Aujourdh’ui, il ne reste que le prototype 1500 simple arbre, réservé au marché anglais. Pour une voiture prévue à la commercialisation à la fin des années 70, elle n’aurait pas détonné au milieu de ses concurrentes.

Source et photos : Wikimedia et Aronline

[EDIT] Effectivement, la Triumph SD2 rappelle sous certains aspects la Lada Samara ou la Skoda Favorit, mais l’une comme l’autre sont sorties bien plus tard que l’anglaise ne devait le faire.


Pierre
Rédacteur à News d'Anciennes
Tombé dans la marmite automobile quand il était petit, il a rejoint l'équipe de News d'Anciennes en 2015. Expatrié en Angleterre depuis Mai 2016, il nous partage les évènements de là-bas.
En dehors de ça, il partage une bonne partie de son temps sur la route entre une Opel Ascona et une Mazda RX-8.

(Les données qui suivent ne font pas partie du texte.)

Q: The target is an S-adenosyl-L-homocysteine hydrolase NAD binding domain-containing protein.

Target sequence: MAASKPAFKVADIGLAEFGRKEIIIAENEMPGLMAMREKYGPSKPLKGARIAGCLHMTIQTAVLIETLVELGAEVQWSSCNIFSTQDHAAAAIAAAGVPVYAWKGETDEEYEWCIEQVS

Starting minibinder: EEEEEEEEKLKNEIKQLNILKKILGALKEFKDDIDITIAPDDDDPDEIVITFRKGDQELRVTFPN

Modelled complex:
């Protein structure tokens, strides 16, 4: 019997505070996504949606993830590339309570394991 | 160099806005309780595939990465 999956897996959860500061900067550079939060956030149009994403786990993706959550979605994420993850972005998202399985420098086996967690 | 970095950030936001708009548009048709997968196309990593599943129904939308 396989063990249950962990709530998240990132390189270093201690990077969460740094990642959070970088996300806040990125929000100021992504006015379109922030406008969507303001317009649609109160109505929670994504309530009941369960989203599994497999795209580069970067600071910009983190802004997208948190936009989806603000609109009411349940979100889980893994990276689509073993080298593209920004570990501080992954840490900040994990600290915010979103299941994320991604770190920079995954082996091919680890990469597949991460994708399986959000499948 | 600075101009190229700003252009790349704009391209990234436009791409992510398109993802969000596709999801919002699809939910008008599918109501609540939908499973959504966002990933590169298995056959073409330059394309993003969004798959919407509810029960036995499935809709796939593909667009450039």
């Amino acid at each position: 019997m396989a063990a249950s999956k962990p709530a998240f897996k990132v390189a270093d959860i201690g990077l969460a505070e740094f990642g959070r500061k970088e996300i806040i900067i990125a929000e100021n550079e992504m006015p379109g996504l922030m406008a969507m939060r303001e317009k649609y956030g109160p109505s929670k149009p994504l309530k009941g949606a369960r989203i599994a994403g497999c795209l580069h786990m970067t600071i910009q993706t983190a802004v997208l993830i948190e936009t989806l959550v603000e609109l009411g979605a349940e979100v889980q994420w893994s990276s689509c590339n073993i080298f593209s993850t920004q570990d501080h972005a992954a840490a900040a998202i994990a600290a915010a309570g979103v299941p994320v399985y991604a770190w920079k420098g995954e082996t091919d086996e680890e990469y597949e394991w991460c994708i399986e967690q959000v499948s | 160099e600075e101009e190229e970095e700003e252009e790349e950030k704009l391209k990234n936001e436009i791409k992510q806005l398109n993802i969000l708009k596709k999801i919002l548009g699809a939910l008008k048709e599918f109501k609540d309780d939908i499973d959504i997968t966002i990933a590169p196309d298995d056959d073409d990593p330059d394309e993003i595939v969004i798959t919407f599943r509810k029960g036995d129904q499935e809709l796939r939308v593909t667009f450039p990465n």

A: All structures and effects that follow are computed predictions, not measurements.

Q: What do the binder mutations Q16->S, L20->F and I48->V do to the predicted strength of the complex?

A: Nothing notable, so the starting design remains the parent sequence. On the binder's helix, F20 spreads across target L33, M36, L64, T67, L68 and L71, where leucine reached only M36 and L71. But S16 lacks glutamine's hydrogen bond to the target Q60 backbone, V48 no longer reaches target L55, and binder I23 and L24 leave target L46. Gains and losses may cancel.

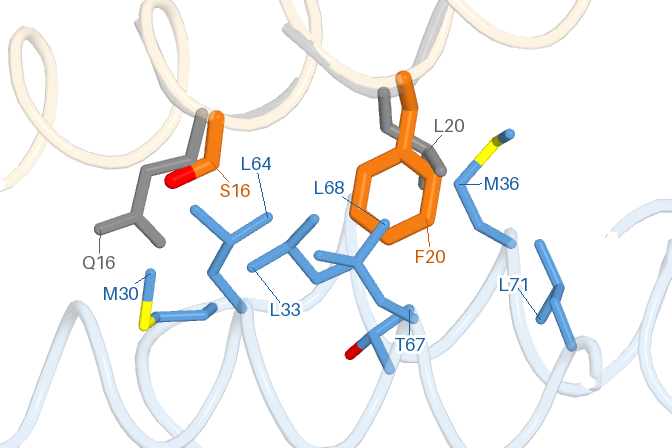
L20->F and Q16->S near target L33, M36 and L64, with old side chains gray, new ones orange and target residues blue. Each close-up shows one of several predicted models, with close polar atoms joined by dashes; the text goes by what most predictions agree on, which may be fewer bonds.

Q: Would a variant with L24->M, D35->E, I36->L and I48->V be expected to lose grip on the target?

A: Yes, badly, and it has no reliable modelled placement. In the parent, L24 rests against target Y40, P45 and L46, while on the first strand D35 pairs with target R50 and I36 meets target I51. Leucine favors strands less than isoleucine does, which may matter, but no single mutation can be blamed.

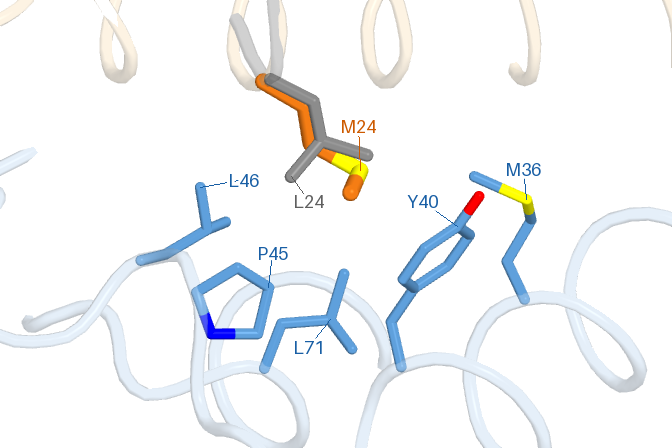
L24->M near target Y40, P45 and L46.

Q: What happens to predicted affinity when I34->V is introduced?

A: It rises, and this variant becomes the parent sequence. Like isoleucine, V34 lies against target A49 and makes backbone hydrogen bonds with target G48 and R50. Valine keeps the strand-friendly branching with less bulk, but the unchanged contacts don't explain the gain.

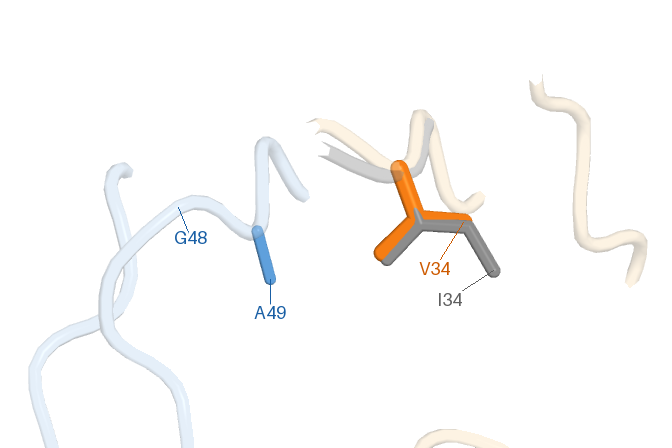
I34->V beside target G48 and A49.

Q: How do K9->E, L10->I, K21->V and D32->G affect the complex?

2 commentaires sur “Concepts et Études, ép. 6 : Triumph SD2, l’occasion manquée”

    1. Vu les dates, c’est plutot l’oppose, et a tout prendre, la Skoda Favorit en est bien plus proche. (Ce qui etait d’ailleurs precise en fin d’article)

      Par ailleurs, elle reprend tous les gimmicks de la SD1, signant par la ce qui devait etre la nouvelle “identite visuelle” (bel anachronisme de ma part, mais reprenons la formule consacree) du groupe pour la fin des annees 70. Et si on s’en tient aux ventes de l’epoque, les GS, CX et SD1 se sont tout a fait raisonnablement vendues, sans etre radicalement differentes du point de vue esthetique (n’oublions pas que cette voiture est un prototype, le style aurait certainement ete plus ou moins modifie sur certains details).

      Je n’irais pas jusqu’en faire le pari, mais si elle avait fait partie du paysage, elle nous choquerait probablement moins.